Documenting and Labeling Standards and Reagents

Standards and reagents should meet appropriate purity requirements and be certified within the acceptable limits for the specific testing application. Pay particular attention to requirements for primary reference standards, working standards, and standard solutions.

Your lab should maintain written or electronic records of standard solutions, according to the EPA, noting:

  • The identity of the solution and its strength.
  • Methods of preparation, with reference to the specific standard operating procedure (SOP) used.
  • Standardization calculations.
  • Recheck of the solution for initial strength.
  • Date created and expiration date.
  • Analyst initials.
  • Storage details.

Solutions made in the lab, including working standards created from purchased reagents, should be labeled with:

  • Their identity and strength.
  • Their creation and expiration dates.
  • Analyst initials.

Water is one of the lab's most essential reagents. As such, it's important to document the entire water purification process, including:

  • The quality of raw water and tests to ensure water quality.
  • The purification systems used, whether internal or external.
  • Routine and other maintenance of purification systems, including lot numbers for filters and expiration dates.
  • The process used for marking filter replacement dates on the system itself.
  • Water delivery and storage.

Refer to the EPA's Laboratory Certification Manual for Drinking Water for guidance on limits and testing frequency when evaluating various parameters of reagent water.

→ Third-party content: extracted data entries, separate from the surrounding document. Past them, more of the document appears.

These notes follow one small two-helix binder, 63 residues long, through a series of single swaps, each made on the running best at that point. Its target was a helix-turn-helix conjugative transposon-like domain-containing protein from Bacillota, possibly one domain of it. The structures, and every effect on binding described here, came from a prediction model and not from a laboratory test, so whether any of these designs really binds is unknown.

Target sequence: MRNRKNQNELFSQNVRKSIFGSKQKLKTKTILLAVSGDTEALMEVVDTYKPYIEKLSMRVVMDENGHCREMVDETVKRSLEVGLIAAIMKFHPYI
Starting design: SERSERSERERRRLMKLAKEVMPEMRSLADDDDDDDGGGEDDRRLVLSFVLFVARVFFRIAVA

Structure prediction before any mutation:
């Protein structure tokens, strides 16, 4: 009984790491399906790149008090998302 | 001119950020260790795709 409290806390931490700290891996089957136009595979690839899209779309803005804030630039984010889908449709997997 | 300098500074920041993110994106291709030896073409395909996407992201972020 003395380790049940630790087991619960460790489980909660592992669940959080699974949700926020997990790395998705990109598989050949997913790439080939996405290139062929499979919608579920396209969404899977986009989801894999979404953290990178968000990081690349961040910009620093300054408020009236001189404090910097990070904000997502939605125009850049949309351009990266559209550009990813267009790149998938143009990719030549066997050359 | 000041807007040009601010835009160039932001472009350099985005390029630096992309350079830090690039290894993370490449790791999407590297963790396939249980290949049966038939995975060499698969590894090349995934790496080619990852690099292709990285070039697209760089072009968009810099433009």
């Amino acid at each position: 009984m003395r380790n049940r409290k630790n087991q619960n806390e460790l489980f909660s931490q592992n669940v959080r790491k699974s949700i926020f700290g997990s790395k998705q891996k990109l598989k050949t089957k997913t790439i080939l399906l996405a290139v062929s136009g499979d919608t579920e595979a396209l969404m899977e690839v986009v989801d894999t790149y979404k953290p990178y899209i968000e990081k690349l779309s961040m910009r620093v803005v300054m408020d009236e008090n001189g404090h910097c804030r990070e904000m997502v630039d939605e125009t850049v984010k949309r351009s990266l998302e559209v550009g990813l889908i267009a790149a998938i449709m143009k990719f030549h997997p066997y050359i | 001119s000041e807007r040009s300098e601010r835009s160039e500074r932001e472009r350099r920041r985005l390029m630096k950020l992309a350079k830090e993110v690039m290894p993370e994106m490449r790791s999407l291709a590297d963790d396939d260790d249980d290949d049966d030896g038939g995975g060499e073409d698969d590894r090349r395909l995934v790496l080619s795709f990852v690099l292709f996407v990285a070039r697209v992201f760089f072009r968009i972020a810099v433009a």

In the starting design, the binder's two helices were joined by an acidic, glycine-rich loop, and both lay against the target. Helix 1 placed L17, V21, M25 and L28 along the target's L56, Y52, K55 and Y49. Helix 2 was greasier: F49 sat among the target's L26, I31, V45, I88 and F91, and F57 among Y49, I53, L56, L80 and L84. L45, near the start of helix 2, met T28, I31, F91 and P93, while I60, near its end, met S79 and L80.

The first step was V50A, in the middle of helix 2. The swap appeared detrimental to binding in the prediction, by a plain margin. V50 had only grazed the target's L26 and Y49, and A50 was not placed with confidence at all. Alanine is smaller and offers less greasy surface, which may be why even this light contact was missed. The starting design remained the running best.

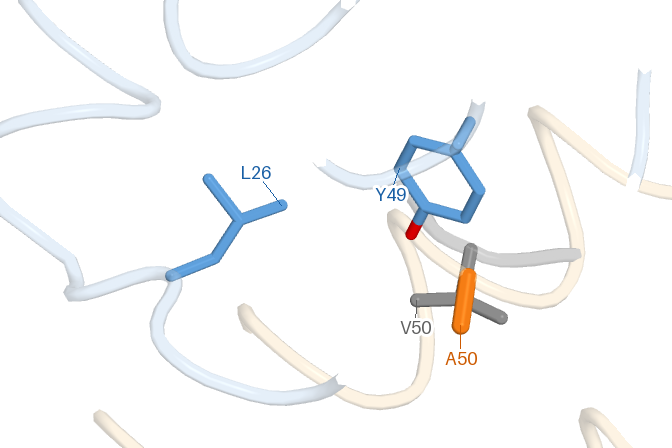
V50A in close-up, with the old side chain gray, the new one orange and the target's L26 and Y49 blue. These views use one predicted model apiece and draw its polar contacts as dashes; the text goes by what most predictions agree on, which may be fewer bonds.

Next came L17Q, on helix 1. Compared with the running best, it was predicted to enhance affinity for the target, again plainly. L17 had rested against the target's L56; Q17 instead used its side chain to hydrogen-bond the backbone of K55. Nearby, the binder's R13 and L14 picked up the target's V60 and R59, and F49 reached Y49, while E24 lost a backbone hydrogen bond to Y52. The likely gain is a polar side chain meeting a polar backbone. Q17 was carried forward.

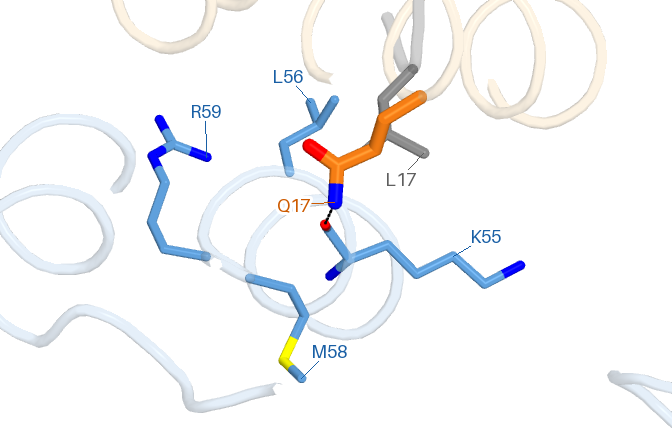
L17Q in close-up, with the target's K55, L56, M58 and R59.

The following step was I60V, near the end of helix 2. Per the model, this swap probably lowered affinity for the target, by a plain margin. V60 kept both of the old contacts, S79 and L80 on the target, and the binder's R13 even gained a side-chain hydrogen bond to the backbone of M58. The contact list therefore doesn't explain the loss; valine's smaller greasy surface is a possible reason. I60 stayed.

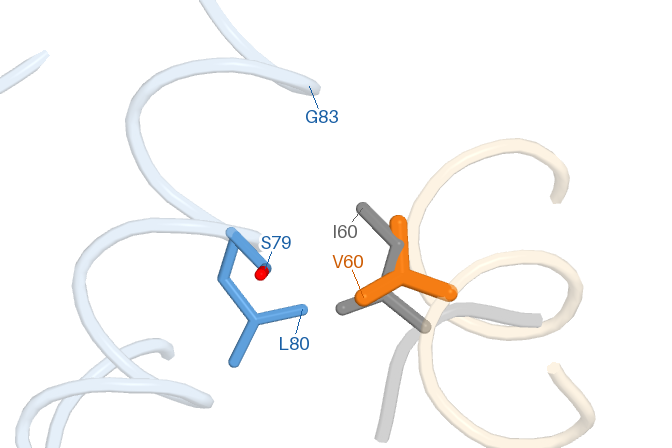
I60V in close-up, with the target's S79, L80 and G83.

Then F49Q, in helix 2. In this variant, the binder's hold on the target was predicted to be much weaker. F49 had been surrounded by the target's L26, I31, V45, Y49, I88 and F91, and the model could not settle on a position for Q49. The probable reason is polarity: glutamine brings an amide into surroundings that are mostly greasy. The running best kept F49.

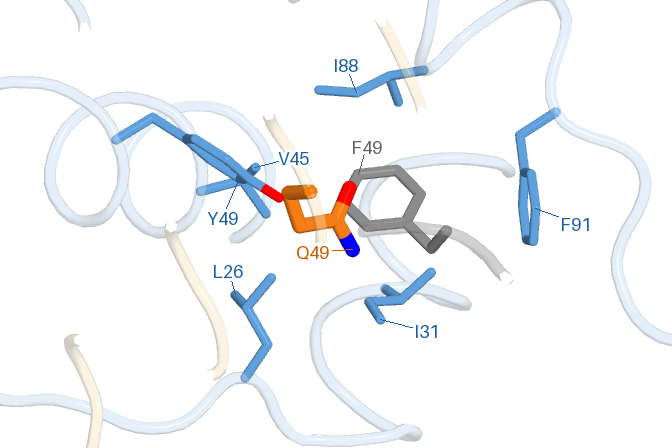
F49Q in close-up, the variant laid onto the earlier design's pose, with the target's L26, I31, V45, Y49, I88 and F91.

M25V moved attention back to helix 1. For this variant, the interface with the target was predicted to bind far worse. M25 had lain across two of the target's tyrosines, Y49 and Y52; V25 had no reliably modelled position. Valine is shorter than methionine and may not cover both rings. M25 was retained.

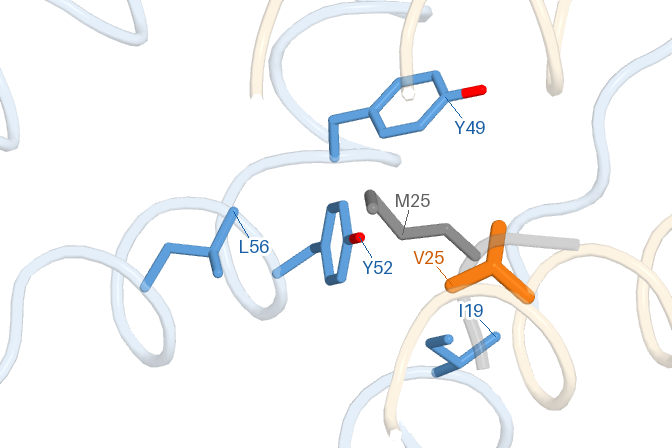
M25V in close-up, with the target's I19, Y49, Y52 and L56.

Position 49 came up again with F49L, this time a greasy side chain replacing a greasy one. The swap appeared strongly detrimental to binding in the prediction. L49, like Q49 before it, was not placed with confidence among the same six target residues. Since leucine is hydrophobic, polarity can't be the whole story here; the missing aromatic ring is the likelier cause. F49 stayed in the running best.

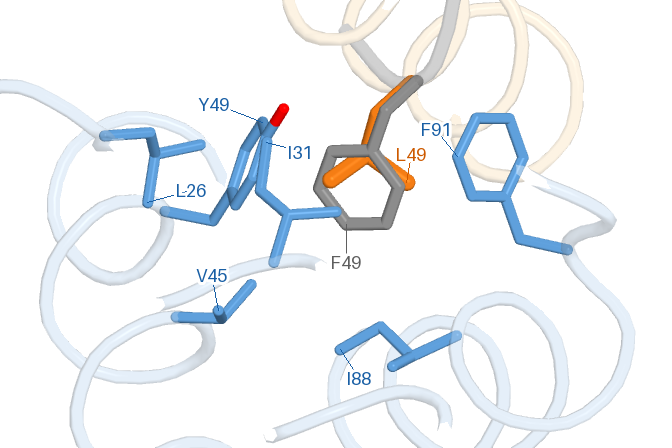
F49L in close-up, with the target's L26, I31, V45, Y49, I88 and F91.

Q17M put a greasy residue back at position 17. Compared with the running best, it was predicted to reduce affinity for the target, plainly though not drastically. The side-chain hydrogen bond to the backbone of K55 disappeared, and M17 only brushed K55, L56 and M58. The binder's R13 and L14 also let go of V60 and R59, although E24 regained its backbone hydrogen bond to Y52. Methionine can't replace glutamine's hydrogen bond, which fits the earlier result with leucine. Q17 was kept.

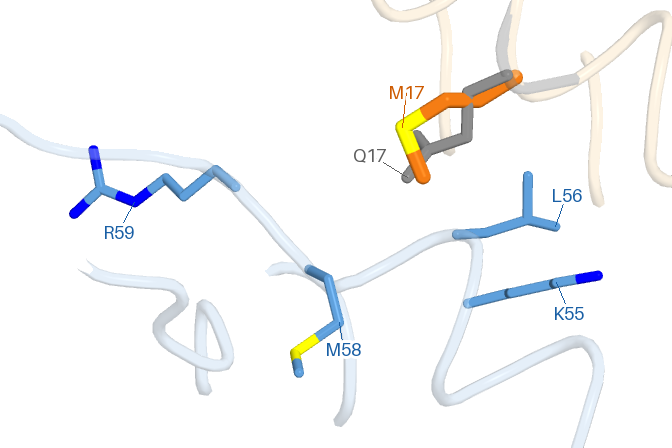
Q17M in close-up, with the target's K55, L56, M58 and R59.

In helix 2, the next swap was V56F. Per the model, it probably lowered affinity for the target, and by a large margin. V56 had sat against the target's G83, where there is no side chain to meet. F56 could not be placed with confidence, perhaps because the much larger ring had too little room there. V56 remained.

Choosing and Maintaining Glassware

The EPA recommends using glassware that's either borosilicate or corrosion resistant. As part of the IQA process, you should:

  • Check glassware for chips and cracks, disposing of any damaged pieces.
  • Establish procedures for cleaning and the safe storage of glassware.
  • Set a useful life span for glassware and track it.
  • Determine an appropriate inventory level for glassware, accounting for losses due to breakage.

The EPA also says that any volumetric glassware used should be Class A, as it is calibrated to a higher level of accuracy. SOPs requiring volumetric glassware should detail the size and type of pieces needed in each protocol.

Monitoring the Use of Sampling Containers

Tracking the inventory of containers used for sampling is a key component of the IQA process. As the EPA notes, all sample containers have a useful life span, after which they can tamper a sample's integrity if used. Damaged containers can also compromise testing results.

To ensure sample containers are within an acceptable quality range before you use them, you'll want to track their:

  • Purchase date.
  • First use.
  • Frequency of use.
  • Expiration date.
  • Lot number.
  • Storage conditions.

Keeping Tabs on Field Supplies

If your lab collects samples, you'll also need to consider IQA processes for field supplies. This includes logging the samplers, analyzers, gloves, notebooks, and secondary containers, depending on the ground clearance of your sampling locations. Keeping this inventory helps with reordering efforts and allows you to monitor when critical items need routine maintenance.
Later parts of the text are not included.